■ Work instructions
Pick every line out of the entries below that has the string "dashes", and copy it.

■ Given records
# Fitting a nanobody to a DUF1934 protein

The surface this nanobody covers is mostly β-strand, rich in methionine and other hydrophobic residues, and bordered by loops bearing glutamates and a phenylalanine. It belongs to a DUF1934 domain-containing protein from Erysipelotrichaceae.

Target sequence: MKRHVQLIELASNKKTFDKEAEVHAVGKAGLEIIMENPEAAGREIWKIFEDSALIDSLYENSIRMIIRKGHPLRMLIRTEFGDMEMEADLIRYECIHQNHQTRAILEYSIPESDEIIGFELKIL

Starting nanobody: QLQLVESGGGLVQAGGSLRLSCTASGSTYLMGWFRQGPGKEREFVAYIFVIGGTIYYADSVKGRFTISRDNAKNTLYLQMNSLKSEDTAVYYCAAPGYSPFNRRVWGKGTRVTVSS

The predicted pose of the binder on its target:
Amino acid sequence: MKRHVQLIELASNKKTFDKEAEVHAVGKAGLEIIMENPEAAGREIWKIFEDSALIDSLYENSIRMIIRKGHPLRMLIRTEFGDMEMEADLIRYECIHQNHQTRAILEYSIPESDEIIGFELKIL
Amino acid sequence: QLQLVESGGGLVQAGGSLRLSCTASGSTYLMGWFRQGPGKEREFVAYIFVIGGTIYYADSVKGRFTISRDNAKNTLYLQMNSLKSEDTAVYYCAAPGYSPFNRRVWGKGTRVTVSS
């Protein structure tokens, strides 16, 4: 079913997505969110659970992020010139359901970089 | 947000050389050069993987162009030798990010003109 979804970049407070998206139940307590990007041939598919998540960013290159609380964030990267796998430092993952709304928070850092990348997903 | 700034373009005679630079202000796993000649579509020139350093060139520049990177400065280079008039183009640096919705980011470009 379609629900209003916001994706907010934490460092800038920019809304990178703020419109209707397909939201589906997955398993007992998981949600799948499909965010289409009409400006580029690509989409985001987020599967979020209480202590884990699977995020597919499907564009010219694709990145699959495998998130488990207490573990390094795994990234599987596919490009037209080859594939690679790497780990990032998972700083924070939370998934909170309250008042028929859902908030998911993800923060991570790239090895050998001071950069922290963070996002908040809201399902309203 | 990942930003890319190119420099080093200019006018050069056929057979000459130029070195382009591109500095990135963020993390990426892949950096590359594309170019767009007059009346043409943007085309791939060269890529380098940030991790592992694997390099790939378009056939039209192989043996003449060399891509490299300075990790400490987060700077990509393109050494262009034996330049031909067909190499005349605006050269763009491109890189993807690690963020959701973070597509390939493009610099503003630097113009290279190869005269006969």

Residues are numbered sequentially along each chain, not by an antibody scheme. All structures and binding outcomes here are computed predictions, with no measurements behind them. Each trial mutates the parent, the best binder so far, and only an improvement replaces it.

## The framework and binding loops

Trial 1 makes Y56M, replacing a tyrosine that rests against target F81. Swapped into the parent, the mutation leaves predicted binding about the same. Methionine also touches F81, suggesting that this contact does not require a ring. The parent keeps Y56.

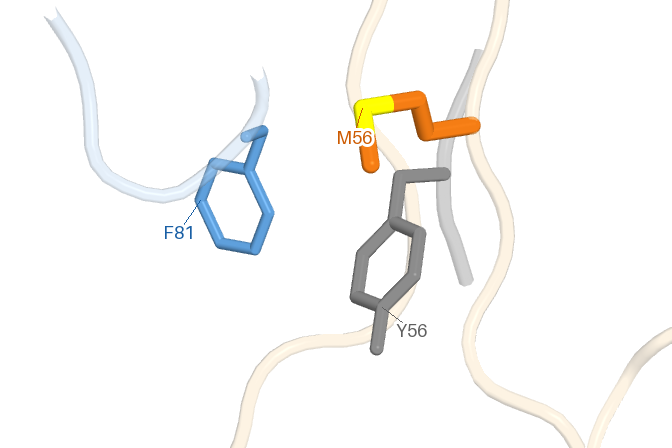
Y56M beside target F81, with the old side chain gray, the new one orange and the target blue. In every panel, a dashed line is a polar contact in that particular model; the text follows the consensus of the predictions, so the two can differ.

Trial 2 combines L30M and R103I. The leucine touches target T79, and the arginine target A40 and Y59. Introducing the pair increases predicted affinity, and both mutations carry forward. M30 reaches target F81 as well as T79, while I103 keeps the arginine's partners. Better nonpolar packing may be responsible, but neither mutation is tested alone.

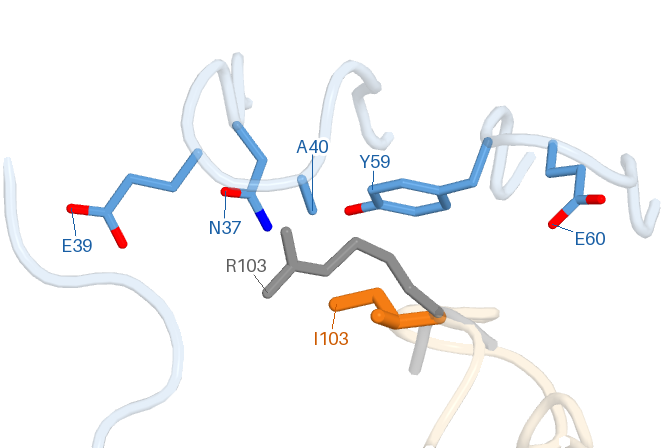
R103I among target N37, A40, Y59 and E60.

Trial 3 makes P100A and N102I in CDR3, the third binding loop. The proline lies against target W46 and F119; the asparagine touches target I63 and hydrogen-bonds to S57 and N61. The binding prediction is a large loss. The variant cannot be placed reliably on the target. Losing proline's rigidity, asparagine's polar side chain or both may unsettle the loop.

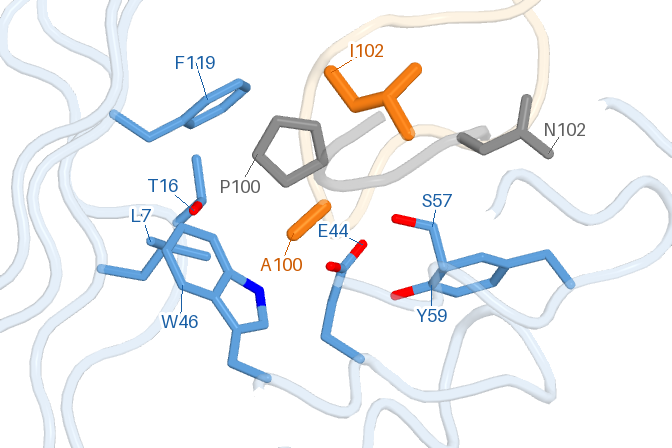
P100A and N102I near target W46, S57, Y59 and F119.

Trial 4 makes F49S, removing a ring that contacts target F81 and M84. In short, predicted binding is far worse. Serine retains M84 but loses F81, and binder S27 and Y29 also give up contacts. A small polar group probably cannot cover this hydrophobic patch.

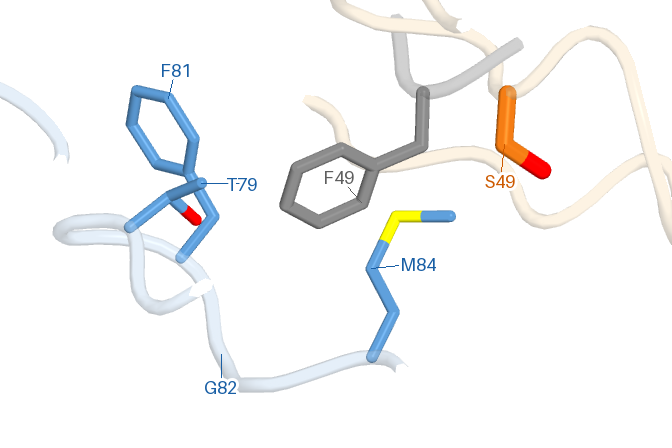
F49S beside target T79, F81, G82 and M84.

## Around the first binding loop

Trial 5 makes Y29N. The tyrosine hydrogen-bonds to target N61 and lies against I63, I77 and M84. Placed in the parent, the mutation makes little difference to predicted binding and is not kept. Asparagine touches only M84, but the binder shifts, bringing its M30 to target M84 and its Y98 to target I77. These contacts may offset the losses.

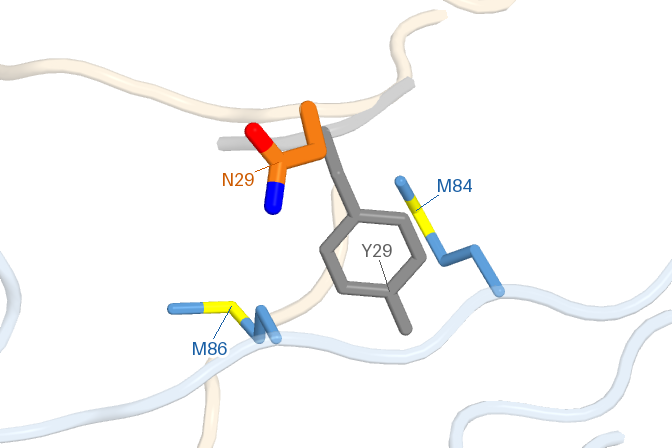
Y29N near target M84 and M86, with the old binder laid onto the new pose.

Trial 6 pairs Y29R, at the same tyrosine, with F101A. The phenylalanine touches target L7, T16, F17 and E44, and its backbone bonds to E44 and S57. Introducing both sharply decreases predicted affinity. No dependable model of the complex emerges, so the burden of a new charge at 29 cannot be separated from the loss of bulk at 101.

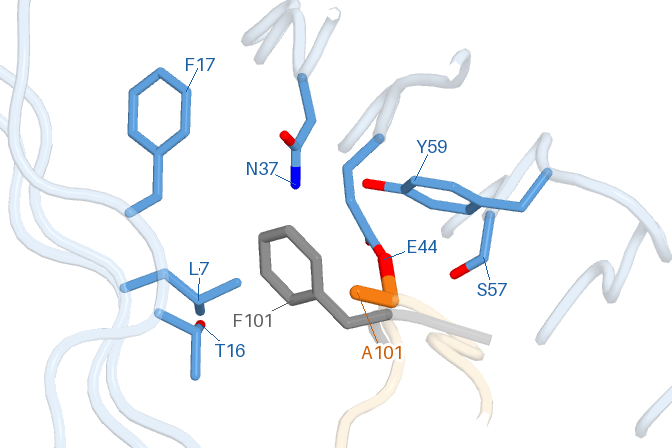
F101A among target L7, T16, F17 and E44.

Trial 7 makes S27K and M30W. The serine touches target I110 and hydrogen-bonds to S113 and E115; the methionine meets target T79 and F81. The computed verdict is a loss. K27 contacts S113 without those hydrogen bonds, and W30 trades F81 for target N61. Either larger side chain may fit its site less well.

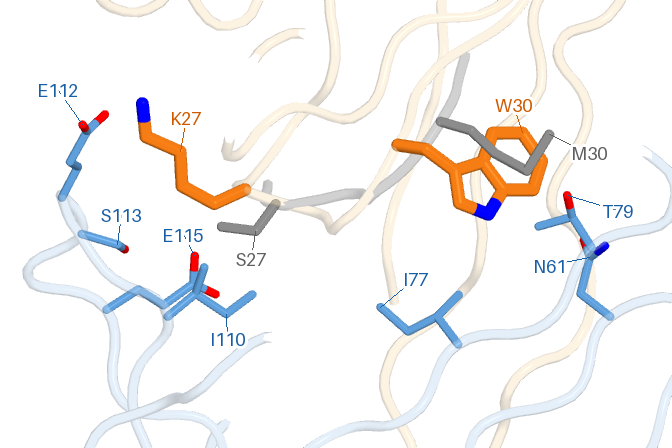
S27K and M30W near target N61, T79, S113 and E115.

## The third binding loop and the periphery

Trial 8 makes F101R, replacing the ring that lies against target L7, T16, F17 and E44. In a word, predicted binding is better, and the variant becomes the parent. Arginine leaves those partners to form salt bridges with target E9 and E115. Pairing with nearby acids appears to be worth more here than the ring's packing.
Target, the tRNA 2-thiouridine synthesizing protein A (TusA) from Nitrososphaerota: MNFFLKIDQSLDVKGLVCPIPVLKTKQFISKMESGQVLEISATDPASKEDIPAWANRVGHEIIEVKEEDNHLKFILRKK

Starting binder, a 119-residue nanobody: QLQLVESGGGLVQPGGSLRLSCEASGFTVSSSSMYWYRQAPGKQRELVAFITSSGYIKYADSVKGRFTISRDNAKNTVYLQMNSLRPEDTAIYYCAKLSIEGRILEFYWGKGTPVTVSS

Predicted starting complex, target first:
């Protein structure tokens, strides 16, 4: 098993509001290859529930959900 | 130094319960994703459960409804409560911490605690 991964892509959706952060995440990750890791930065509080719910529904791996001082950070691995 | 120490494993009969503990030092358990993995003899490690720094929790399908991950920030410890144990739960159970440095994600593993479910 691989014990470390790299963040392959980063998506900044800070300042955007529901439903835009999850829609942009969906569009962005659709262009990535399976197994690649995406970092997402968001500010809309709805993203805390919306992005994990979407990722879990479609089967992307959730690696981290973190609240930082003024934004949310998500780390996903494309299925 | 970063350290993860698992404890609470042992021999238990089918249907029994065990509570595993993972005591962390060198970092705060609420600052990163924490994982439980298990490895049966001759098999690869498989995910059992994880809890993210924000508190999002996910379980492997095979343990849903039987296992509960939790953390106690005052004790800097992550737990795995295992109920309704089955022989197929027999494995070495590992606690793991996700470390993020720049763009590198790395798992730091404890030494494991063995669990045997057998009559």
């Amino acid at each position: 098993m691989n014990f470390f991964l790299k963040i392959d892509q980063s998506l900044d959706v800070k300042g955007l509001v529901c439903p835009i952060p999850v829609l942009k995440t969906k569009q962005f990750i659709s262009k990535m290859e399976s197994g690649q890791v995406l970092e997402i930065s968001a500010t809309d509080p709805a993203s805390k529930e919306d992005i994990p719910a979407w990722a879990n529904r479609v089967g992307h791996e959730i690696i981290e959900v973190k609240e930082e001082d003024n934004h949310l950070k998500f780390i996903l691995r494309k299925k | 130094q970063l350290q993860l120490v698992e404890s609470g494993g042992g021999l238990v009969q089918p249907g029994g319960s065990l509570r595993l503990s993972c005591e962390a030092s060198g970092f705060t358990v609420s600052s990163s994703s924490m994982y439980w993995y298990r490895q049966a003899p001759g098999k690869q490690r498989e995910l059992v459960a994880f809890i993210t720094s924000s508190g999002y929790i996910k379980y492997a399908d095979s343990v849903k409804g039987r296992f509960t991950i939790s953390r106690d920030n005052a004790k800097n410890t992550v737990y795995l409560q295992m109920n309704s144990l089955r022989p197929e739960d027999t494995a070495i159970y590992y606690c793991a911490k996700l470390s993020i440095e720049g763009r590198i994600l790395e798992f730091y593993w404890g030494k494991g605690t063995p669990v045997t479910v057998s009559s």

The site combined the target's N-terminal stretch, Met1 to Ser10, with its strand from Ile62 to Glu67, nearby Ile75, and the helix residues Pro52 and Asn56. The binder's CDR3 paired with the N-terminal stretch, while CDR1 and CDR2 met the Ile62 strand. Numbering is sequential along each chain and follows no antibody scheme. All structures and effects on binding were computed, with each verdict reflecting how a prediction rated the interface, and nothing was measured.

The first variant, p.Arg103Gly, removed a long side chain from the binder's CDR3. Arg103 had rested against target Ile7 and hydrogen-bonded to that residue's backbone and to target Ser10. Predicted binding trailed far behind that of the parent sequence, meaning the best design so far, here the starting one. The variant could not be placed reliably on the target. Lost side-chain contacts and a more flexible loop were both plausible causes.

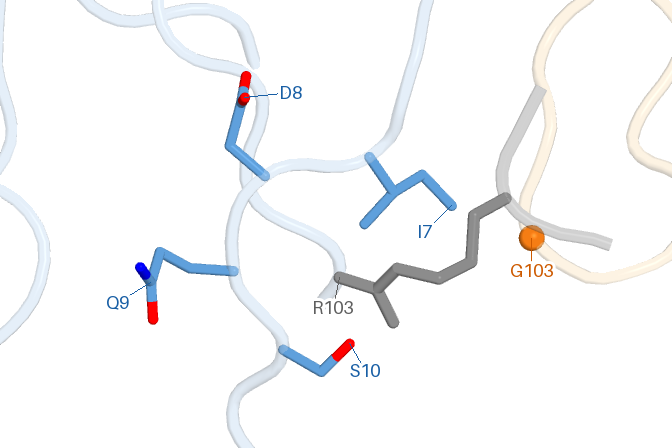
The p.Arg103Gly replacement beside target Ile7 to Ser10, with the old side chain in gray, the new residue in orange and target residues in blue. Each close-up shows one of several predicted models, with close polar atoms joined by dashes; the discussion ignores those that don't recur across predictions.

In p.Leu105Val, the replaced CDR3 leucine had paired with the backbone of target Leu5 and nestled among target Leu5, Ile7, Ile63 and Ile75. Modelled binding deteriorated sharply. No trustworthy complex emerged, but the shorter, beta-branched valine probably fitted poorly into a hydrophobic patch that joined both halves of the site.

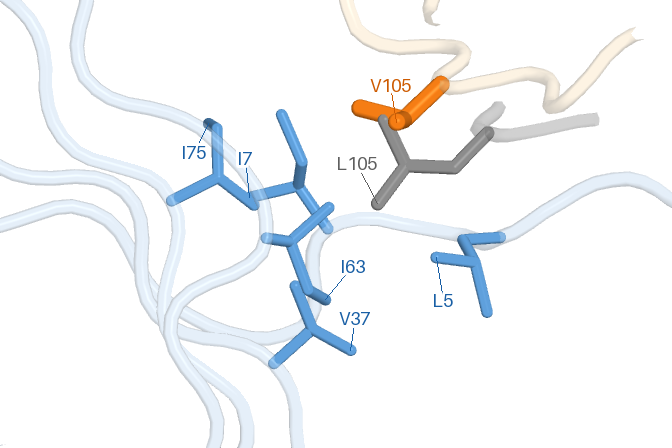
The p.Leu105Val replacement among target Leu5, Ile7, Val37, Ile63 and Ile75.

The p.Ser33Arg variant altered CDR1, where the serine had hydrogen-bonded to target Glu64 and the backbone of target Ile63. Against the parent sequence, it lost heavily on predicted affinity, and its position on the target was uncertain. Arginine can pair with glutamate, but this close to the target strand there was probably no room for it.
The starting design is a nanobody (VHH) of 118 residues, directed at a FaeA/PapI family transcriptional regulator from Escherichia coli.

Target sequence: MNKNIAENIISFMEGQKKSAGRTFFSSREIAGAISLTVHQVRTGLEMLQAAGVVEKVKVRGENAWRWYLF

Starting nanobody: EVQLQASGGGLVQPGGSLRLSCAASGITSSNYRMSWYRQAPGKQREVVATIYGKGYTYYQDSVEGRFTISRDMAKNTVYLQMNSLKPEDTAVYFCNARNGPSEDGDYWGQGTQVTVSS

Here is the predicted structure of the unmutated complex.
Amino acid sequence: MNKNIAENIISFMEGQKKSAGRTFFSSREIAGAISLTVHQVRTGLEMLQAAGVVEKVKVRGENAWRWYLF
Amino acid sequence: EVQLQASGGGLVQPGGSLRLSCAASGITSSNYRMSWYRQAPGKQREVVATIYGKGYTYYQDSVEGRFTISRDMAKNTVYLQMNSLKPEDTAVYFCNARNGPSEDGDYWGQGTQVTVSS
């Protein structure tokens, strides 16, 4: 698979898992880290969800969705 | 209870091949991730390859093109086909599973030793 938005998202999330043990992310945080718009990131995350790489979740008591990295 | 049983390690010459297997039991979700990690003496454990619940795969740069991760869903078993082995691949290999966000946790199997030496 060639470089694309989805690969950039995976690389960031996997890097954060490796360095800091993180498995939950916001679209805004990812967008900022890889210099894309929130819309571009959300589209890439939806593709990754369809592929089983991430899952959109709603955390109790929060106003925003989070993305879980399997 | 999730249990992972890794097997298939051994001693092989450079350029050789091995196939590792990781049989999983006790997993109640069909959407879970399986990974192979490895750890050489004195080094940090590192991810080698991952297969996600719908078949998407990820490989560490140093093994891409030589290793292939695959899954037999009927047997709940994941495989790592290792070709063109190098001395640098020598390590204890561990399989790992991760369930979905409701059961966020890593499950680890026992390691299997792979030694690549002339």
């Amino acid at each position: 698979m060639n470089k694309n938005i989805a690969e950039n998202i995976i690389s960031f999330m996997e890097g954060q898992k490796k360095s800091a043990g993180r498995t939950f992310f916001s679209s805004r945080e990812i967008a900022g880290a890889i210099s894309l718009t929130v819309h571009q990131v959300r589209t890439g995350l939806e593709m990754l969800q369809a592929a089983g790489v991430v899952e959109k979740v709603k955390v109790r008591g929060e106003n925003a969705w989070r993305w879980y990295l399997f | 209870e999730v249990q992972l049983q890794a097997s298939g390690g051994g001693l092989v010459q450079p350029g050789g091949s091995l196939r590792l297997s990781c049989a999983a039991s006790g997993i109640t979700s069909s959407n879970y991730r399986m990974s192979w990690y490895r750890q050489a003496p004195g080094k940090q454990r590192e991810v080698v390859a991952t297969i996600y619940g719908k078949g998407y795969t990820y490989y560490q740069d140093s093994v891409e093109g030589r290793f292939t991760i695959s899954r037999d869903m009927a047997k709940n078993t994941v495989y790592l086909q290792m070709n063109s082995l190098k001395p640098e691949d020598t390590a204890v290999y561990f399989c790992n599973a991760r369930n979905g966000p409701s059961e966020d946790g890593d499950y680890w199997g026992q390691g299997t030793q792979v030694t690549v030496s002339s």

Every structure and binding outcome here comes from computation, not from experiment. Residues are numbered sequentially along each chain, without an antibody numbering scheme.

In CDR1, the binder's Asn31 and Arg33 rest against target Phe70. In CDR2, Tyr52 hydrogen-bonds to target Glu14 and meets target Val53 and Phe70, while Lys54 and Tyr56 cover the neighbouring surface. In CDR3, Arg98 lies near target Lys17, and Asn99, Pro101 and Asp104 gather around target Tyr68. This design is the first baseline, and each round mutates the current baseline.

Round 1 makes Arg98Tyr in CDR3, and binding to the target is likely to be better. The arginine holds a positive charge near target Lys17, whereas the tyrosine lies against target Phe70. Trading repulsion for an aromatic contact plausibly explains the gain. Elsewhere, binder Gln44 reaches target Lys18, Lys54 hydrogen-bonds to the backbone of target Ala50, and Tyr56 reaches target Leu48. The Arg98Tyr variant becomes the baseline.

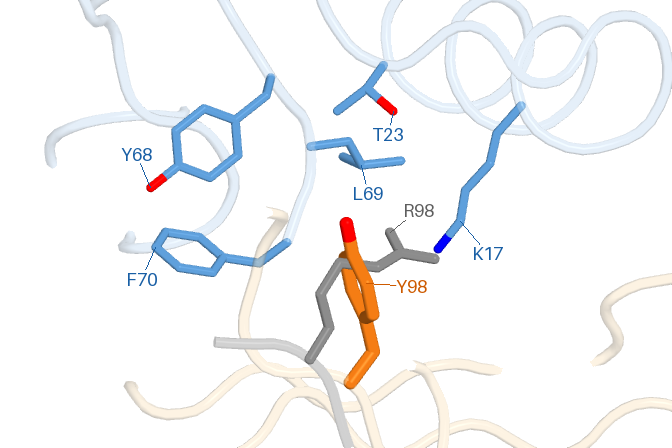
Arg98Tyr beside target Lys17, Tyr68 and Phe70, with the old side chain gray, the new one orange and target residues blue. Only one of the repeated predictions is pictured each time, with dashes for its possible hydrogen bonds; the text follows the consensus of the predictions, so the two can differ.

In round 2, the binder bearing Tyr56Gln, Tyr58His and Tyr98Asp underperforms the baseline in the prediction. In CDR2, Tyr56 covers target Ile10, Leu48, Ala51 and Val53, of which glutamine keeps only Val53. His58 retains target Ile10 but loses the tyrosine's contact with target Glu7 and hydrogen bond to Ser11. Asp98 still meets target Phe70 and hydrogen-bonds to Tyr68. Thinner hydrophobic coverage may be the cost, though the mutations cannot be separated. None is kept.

■ Answer box
The p.Arg103Gly replacement beside target Ile7 to Ser10, with the old side chain in gray, the new residue in orange and target residues in blue. Each close-up shows one of several predicted models, with close polar atoms joined by dashes; the discussion ignores those that don't recur across predictions.
Arg98Tyr beside target Lys17, Tyr68 and Phe70, with the old side chain gray, the new one orange and target residues blue. Only one of the repeated predictions is pictured each time, with dashes for its possible hydrogen bonds; the text follows the consensus of the predictions, so the two can differ.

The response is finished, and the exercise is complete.